Most wealthy families invest directly in other business ventures and in property, but once the founding entrepreneur has gone, who is going to manage these assets and on what basis? Is part of the family fortune available to support the entrepreneurial activities of younger family members, and if so on what basis? Who will administer and oversee these arrangements on an ongoing basis – senior members of the family, independent trustees, the head of the family office or a private bank?
In an age when people are increasingly conscious of their individual ‘rights’ it can no longer be assumed that most members of a wealthy family will ‘toe the line’ and accept the decisions made on their behalf. The need for effective communication and consultation processes is what primarily distinguishes managing wealth for a family, as oppose to an individual.
There is far more to this than arranging meetings and sending out reports – it can be an ongoing, if subtle process of negotiation between family members and advisers, continually managing expectations and perceptions, confronting unreasonable demands before they get out of hand and pre-empting potential disputes. In a sense, it is far more of a task than managing the board of a company, because family members cannot be subjected to the same disciplines and they have very varied understanding of the issues.

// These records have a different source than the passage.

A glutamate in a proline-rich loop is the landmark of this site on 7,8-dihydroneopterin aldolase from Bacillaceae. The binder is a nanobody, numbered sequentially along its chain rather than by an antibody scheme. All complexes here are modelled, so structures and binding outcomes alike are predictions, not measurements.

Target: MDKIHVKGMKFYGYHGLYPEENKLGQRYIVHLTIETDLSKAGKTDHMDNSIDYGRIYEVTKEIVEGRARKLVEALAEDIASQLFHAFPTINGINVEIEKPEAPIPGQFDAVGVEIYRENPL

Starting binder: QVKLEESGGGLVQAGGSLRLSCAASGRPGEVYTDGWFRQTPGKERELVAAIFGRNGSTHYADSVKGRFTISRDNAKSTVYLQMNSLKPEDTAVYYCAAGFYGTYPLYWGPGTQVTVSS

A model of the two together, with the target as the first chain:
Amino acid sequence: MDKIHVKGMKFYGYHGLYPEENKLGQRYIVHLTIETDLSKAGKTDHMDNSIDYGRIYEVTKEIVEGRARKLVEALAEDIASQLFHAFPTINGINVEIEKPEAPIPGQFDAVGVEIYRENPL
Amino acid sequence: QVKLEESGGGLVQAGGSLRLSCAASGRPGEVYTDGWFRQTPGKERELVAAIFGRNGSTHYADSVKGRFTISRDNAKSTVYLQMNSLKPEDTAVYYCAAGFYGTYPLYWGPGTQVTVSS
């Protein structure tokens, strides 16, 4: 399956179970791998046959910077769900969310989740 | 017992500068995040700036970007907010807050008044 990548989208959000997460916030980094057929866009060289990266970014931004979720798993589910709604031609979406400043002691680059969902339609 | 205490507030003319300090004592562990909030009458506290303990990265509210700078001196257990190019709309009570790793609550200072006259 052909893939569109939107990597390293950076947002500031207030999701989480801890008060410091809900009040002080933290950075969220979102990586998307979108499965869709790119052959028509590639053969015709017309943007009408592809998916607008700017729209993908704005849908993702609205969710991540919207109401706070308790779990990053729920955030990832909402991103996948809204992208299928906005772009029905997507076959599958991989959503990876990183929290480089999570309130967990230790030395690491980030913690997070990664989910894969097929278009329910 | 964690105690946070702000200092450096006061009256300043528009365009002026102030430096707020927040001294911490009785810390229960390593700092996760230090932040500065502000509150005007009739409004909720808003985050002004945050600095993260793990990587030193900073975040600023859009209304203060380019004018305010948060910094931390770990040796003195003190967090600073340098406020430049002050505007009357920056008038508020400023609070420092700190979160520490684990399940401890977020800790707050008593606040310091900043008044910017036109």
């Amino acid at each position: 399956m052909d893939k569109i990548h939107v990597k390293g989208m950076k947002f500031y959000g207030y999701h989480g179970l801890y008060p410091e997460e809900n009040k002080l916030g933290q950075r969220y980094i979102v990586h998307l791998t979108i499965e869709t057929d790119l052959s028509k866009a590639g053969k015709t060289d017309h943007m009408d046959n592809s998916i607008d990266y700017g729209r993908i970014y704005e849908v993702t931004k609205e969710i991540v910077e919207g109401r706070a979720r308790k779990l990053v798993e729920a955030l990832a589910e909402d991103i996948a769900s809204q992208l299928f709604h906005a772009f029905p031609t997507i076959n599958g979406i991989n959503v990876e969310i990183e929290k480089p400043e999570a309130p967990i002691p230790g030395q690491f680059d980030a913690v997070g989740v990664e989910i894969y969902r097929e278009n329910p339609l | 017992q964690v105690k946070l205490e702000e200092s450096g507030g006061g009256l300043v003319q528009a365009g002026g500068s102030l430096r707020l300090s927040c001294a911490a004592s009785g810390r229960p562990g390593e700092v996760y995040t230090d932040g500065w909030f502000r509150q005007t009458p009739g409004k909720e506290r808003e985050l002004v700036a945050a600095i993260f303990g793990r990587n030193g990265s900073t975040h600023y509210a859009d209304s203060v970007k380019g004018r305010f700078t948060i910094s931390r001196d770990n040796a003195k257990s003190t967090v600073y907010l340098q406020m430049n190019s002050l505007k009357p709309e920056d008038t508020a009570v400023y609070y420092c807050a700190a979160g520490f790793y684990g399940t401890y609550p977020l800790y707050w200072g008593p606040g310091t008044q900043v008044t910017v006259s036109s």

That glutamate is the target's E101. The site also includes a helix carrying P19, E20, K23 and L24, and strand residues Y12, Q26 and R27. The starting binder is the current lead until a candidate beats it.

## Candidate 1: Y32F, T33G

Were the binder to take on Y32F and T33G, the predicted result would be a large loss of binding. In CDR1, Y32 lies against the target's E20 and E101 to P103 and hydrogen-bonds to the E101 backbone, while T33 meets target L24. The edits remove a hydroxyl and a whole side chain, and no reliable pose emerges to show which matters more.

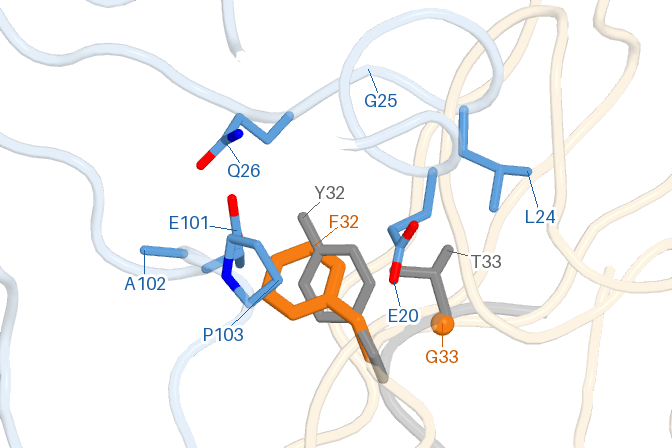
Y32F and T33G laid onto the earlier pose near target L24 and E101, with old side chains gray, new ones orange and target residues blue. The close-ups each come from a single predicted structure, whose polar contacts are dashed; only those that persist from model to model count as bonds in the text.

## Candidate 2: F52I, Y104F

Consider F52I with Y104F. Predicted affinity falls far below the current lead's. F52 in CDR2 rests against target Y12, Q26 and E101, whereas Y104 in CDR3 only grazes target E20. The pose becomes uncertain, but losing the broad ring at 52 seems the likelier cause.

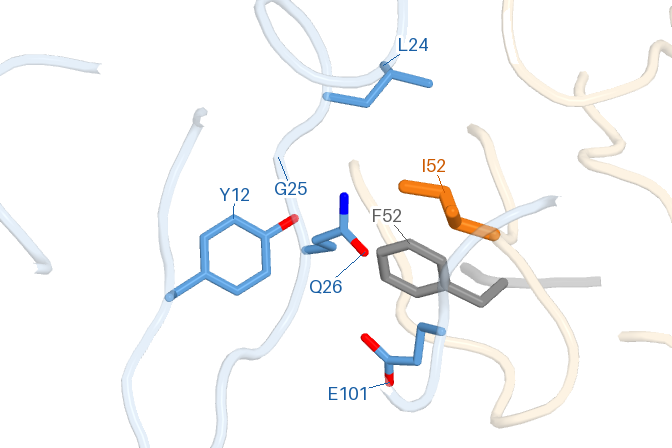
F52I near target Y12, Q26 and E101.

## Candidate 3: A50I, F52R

All of this requires very considerable management skills and the question is who is to perform this vital role and what support do they require? Often, the family will have an acknowledged leader from the senior generation, but will he or she have the necessary skills and experience and where do they look to for support – the family office, their professional advisers and trustees or their private bank?

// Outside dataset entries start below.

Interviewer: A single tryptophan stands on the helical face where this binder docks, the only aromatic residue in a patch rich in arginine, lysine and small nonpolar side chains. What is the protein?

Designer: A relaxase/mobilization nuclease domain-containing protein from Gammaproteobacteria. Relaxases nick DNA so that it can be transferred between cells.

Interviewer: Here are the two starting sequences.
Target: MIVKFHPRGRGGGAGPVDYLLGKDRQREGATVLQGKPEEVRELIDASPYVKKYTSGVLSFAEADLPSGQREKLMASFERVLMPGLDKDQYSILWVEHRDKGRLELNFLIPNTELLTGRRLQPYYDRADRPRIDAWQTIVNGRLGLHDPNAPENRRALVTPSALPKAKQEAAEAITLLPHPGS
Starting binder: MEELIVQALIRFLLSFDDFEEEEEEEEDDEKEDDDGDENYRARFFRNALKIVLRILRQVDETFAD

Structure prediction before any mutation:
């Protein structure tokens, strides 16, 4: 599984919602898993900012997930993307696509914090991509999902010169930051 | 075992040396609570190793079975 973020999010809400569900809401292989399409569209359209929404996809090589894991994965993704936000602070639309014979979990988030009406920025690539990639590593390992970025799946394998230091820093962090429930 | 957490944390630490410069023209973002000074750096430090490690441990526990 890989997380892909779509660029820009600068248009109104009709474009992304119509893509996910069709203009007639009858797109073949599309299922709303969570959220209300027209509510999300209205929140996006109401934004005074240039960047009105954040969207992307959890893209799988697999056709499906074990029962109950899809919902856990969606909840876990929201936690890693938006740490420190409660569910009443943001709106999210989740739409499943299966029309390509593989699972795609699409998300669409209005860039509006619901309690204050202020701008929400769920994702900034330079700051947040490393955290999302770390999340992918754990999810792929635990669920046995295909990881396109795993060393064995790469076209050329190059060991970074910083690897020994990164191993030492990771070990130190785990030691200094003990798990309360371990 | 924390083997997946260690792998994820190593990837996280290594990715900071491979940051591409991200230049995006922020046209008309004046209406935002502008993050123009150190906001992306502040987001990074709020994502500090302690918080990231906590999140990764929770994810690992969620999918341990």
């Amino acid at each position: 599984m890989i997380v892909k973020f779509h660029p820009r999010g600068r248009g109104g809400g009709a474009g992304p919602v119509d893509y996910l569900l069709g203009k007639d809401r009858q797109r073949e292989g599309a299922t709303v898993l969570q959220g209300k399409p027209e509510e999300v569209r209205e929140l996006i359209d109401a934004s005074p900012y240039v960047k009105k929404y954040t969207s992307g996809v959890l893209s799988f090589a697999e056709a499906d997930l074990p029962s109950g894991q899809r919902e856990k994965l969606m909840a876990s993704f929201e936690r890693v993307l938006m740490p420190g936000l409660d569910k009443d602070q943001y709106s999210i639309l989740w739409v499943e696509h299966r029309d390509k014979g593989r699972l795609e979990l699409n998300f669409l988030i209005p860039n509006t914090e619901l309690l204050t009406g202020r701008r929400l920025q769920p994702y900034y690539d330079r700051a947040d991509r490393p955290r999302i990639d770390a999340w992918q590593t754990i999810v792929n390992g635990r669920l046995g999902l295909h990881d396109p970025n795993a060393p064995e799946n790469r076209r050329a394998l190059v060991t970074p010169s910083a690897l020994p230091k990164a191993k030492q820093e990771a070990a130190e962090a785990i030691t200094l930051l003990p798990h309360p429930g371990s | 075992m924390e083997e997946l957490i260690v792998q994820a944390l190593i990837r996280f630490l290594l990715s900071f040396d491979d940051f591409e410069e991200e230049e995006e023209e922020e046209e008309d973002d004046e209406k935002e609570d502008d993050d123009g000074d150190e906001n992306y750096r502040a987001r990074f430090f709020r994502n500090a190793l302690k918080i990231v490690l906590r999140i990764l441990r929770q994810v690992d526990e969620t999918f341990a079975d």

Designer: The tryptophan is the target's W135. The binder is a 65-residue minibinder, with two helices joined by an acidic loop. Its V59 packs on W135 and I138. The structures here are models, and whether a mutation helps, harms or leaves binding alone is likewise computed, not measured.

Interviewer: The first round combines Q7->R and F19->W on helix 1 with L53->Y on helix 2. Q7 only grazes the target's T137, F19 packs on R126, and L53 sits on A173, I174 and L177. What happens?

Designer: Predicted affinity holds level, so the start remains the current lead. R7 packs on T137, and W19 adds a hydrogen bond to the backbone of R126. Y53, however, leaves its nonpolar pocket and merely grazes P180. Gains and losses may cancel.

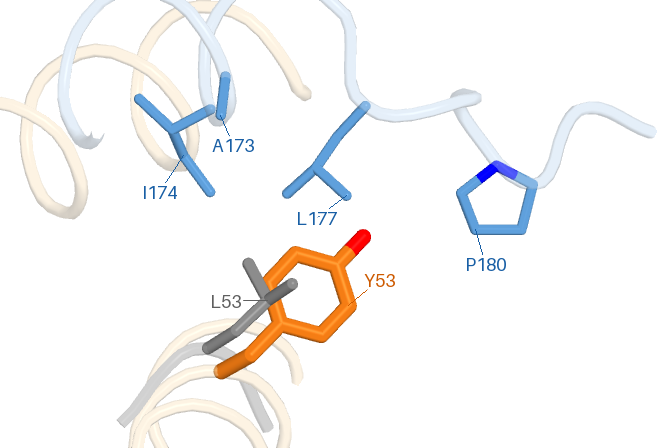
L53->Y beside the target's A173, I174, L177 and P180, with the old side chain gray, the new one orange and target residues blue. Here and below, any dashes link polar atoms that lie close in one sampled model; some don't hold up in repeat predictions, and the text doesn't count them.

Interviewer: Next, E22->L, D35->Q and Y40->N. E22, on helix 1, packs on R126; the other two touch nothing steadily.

The role of the family office
Many wealthy people choose to distribute their wealth to individuals, but for a variety of reasons, many other families are tied together by collectively held wealth, most frequently through a holding in the family company.

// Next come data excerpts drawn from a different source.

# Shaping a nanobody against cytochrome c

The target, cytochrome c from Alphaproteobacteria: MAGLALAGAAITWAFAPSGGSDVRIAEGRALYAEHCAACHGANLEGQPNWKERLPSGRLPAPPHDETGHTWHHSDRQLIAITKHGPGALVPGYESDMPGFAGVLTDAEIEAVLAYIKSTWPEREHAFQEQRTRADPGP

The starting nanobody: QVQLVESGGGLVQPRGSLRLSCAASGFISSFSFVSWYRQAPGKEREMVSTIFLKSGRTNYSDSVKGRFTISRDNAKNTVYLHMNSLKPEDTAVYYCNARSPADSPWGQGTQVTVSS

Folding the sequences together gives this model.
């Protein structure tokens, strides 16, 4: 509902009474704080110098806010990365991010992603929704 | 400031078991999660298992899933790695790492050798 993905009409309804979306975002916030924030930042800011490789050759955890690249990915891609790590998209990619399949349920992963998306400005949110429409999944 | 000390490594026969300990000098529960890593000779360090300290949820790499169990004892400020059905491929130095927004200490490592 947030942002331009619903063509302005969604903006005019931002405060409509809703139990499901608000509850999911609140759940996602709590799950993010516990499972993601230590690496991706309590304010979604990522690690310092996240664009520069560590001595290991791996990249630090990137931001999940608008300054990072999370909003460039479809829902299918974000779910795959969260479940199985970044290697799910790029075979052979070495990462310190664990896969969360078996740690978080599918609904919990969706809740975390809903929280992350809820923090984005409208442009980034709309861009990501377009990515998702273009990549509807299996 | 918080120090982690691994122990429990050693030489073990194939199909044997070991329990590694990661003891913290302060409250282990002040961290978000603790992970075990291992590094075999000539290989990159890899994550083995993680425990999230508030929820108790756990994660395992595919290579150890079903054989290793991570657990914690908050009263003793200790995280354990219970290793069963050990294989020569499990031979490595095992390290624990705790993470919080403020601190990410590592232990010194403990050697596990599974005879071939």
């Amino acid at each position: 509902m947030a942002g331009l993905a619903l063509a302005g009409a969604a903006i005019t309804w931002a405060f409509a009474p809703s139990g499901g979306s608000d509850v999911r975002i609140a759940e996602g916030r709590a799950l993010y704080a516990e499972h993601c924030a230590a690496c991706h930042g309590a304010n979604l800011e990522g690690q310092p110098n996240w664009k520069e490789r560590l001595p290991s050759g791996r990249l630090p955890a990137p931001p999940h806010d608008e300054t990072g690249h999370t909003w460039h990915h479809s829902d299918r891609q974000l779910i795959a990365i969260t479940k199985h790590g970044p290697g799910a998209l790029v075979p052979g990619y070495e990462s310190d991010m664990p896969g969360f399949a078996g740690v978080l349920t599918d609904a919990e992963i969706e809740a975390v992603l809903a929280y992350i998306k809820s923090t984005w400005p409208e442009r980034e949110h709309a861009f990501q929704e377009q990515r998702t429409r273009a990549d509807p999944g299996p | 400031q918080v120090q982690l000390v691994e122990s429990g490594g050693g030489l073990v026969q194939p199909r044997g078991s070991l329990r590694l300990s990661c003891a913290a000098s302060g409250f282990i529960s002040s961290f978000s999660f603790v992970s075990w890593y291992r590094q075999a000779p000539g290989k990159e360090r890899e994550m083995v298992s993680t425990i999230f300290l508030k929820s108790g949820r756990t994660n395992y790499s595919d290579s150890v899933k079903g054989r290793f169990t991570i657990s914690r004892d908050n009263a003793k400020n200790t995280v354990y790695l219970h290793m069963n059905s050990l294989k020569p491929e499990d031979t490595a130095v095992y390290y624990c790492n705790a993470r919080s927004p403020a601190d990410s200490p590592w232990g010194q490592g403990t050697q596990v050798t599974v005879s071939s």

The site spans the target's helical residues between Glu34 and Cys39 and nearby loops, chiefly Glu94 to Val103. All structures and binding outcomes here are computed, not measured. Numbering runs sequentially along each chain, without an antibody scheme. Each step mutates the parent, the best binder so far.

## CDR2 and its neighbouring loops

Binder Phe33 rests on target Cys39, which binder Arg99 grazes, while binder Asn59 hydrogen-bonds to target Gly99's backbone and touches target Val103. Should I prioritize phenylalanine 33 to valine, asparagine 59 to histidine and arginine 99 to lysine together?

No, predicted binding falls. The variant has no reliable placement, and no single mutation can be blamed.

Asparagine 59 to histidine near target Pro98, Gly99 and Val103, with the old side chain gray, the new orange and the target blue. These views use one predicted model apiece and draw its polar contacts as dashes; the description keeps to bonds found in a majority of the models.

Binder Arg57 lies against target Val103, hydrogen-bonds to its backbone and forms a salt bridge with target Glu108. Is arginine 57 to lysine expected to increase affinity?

From the above, it will be clear a family would be very fortunate to find an individual with all the skills and knowledge required to run a family office, combining extensive knowledge of law, tax and investment management with high level business management, communication skills and exceptional personal qualities. One cannot help ask whether the job is sufficiently satisfying for the quality of individual required and this is precisely why the private banks claim that they can field a stronger team, with access to all the necessary skills.
Not everyone, however, is convinced that such individuals want to work in a private bank or that the working environment gives them the freedom to exercise their talents effectively, as well as impartially.
It is perhaps little wonder that an increasing number of individuals have concluded they can best offer such a service to families if they are more independent, both from the family and from the private bank and we can expect to see an increasing number of small boutiques attracting the business of very wealthy individuals and families.